- _EXERCISE DESCRIPTION_: A line containing "Folding the sequences" appears in the material below. Return exactly every line from the first through that one, and only those.

- _MATERIAL FOR THIS EXERCISE_:
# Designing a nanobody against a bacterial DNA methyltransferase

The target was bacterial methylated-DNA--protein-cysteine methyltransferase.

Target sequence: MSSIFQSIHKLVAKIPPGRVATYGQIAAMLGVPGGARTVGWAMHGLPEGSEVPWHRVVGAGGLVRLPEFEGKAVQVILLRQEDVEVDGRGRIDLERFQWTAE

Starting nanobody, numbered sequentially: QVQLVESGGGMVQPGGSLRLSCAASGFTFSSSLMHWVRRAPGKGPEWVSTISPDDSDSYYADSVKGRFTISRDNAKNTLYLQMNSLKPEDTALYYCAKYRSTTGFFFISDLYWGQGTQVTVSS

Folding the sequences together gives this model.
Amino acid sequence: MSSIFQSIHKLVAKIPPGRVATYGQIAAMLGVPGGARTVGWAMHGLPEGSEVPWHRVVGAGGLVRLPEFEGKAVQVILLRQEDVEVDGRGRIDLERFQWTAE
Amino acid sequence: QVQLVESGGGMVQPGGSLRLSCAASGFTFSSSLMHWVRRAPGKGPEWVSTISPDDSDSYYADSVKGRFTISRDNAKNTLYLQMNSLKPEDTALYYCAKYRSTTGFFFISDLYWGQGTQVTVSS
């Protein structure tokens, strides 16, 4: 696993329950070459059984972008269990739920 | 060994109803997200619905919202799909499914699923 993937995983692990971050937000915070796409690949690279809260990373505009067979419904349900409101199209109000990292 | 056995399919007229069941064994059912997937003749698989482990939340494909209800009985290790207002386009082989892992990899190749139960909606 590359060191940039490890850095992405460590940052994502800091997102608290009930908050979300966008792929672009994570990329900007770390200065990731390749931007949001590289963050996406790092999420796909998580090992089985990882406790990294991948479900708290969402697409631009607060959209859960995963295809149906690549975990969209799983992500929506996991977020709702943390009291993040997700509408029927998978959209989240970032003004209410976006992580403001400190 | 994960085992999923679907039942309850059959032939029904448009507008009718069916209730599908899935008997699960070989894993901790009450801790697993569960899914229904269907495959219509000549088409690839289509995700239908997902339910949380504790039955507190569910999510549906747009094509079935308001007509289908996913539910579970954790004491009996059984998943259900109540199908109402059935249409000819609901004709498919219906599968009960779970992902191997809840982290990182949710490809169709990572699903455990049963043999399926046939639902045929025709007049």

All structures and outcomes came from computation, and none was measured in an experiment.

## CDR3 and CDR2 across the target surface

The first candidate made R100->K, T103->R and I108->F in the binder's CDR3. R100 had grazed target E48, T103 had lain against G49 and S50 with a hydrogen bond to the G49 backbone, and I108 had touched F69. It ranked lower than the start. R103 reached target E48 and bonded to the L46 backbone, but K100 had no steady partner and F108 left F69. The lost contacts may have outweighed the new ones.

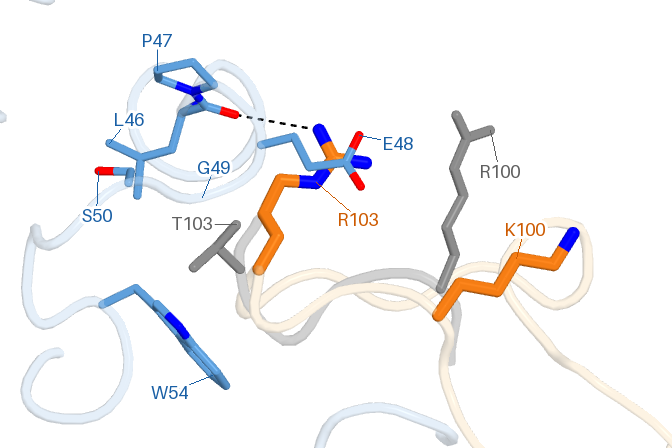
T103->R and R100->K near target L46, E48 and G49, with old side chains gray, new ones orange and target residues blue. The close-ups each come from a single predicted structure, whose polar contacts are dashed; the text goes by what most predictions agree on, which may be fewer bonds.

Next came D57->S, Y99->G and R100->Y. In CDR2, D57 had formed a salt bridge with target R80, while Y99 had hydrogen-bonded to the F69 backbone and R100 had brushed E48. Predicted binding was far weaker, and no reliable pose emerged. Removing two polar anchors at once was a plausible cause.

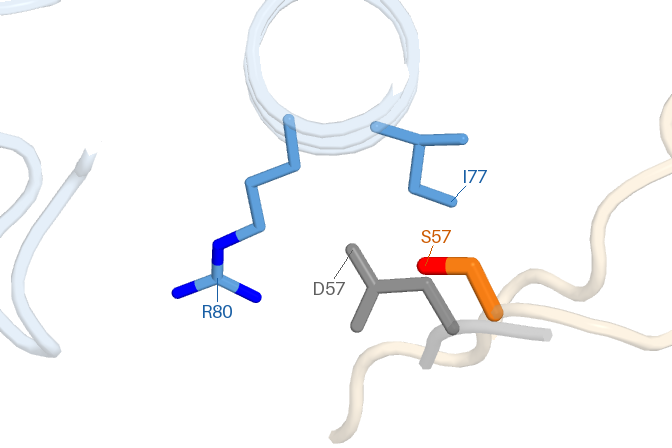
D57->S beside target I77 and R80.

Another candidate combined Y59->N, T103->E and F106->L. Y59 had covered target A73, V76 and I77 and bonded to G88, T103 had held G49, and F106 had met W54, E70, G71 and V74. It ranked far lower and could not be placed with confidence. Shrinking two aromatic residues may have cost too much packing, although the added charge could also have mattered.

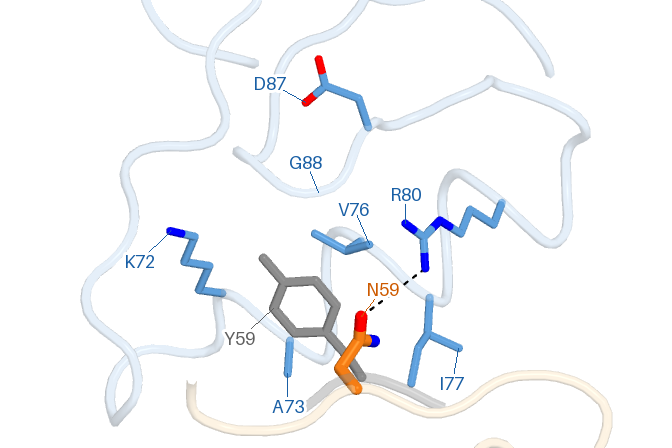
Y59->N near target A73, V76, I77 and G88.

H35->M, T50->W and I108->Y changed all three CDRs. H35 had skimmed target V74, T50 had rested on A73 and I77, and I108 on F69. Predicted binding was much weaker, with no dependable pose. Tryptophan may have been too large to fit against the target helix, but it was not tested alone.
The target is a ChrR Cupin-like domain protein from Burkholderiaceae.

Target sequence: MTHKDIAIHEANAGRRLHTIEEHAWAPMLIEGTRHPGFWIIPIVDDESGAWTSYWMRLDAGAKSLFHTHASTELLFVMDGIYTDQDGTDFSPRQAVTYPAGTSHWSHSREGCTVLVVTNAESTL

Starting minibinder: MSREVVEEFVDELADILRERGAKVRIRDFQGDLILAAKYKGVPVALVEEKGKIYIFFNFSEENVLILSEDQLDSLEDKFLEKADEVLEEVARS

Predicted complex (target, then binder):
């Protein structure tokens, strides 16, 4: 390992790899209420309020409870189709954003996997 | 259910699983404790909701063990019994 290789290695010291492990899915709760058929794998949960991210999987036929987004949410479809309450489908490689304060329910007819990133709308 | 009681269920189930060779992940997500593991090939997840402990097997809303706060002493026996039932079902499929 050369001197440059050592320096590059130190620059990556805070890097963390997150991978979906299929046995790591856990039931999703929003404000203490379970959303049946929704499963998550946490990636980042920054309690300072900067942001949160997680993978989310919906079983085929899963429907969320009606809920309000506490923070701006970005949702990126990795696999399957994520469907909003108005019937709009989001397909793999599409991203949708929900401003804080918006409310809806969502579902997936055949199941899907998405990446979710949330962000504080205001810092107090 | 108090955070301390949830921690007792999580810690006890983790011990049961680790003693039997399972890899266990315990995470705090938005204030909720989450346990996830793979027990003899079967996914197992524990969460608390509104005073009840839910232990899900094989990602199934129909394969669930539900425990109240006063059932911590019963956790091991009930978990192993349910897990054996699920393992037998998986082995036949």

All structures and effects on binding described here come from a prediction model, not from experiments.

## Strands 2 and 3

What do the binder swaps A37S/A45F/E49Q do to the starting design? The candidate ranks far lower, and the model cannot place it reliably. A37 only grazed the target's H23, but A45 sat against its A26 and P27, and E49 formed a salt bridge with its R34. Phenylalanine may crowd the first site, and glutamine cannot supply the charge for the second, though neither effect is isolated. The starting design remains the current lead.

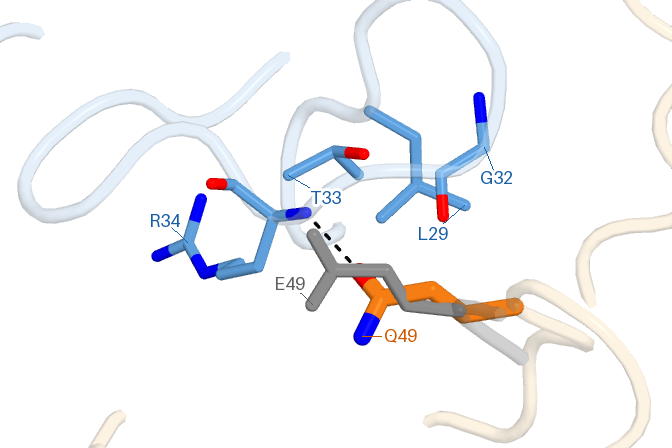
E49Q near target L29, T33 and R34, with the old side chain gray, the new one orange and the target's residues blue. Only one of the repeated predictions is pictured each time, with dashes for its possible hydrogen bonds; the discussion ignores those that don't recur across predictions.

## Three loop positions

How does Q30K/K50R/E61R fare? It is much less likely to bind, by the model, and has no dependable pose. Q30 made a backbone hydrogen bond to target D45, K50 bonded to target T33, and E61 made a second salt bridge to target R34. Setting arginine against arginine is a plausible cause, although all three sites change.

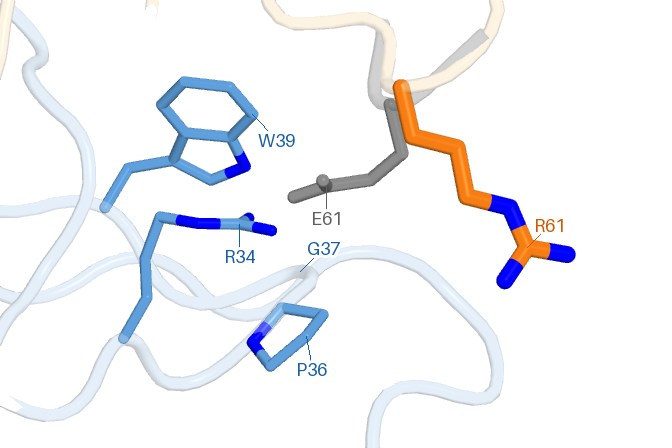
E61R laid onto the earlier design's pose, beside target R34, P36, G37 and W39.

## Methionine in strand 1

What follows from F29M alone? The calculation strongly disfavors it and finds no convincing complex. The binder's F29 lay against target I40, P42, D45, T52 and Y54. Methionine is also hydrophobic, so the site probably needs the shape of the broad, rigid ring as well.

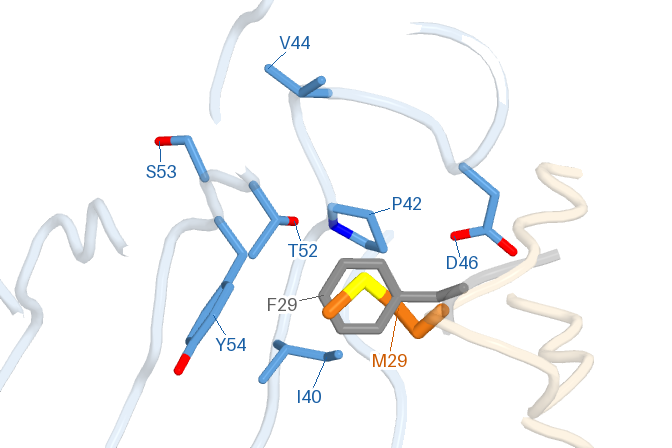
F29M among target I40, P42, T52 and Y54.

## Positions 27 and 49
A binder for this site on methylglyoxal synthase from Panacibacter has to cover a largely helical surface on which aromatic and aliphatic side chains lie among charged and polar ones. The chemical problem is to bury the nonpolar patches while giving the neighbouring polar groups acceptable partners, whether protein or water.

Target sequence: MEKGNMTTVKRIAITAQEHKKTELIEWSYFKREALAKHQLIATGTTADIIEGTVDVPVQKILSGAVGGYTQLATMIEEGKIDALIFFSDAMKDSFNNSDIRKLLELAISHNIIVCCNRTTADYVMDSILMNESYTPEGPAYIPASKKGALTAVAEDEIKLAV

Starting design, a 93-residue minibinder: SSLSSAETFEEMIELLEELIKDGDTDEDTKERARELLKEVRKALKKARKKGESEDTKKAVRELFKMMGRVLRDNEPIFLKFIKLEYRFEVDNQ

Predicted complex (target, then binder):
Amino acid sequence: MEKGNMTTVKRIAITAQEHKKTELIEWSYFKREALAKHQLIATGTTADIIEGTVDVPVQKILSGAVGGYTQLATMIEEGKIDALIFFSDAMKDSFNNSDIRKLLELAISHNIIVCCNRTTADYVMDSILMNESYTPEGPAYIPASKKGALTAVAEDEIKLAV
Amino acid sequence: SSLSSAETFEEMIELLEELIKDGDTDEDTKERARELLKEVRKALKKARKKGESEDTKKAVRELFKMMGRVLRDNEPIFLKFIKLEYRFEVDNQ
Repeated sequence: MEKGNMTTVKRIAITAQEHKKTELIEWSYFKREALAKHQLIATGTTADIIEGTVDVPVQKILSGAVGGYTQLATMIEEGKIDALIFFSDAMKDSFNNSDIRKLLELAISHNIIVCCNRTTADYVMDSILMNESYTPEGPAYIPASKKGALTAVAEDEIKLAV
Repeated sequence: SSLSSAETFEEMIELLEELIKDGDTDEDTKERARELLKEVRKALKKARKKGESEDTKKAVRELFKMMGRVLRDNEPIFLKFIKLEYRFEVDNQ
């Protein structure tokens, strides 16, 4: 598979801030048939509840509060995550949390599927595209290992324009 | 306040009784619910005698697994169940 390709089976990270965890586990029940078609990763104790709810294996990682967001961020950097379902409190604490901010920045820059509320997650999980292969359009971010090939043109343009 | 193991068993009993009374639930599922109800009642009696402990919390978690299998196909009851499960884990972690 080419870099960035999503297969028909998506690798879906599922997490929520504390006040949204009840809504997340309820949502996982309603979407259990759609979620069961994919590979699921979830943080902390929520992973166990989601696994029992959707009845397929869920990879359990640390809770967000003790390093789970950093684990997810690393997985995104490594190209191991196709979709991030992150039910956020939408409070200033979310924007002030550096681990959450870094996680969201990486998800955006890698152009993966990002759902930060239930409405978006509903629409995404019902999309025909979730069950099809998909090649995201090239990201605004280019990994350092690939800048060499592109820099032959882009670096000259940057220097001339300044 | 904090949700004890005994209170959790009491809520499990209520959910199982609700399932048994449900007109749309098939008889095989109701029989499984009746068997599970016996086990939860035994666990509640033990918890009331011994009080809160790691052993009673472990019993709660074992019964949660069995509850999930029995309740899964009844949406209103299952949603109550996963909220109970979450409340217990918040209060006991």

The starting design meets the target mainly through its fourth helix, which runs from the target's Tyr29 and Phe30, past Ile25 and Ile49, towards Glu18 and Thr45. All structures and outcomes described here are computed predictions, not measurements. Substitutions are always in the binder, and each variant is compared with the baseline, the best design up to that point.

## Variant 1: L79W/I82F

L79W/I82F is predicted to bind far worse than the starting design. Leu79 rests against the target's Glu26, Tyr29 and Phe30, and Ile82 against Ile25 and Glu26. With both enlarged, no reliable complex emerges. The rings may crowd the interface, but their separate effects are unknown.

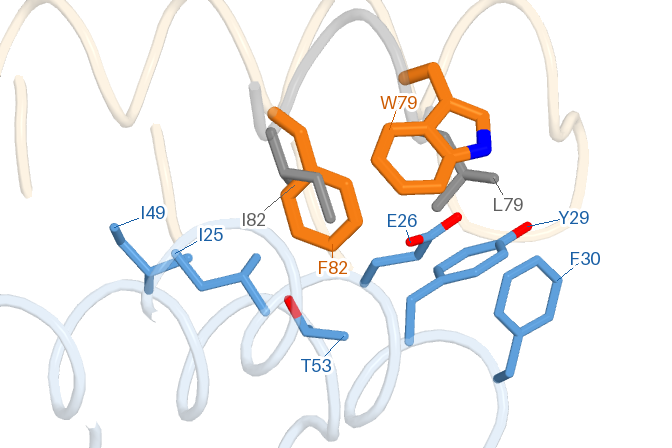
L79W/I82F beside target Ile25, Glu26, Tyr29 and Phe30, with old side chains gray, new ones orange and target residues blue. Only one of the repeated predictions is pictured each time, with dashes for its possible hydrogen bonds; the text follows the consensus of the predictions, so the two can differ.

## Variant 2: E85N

- _EXERCISE OUTPUT_:
# Designing a nanobody against a bacterial DNA methyltransferase

The target was bacterial methylated-DNA--protein-cysteine methyltransferase.

Target sequence: MSSIFQSIHKLVAKIPPGRVATYGQIAAMLGVPGGARTVGWAMHGLPEGSEVPWHRVVGAGGLVRLPEFEGKAVQVILLRQEDVEVDGRGRIDLERFQWTAE

Starting nanobody, numbered sequentially: QVQLVESGGGMVQPGGSLRLSCAASGFTFSSSLMHWVRRAPGKGPEWVSTISPDDSDSYYADSVKGRFTISRDNAKNTLYLQMNSLKPEDTALYYCAKYRSTTGFFFISDLYWGQGTQVTVSS

Folding the sequences together gives this model.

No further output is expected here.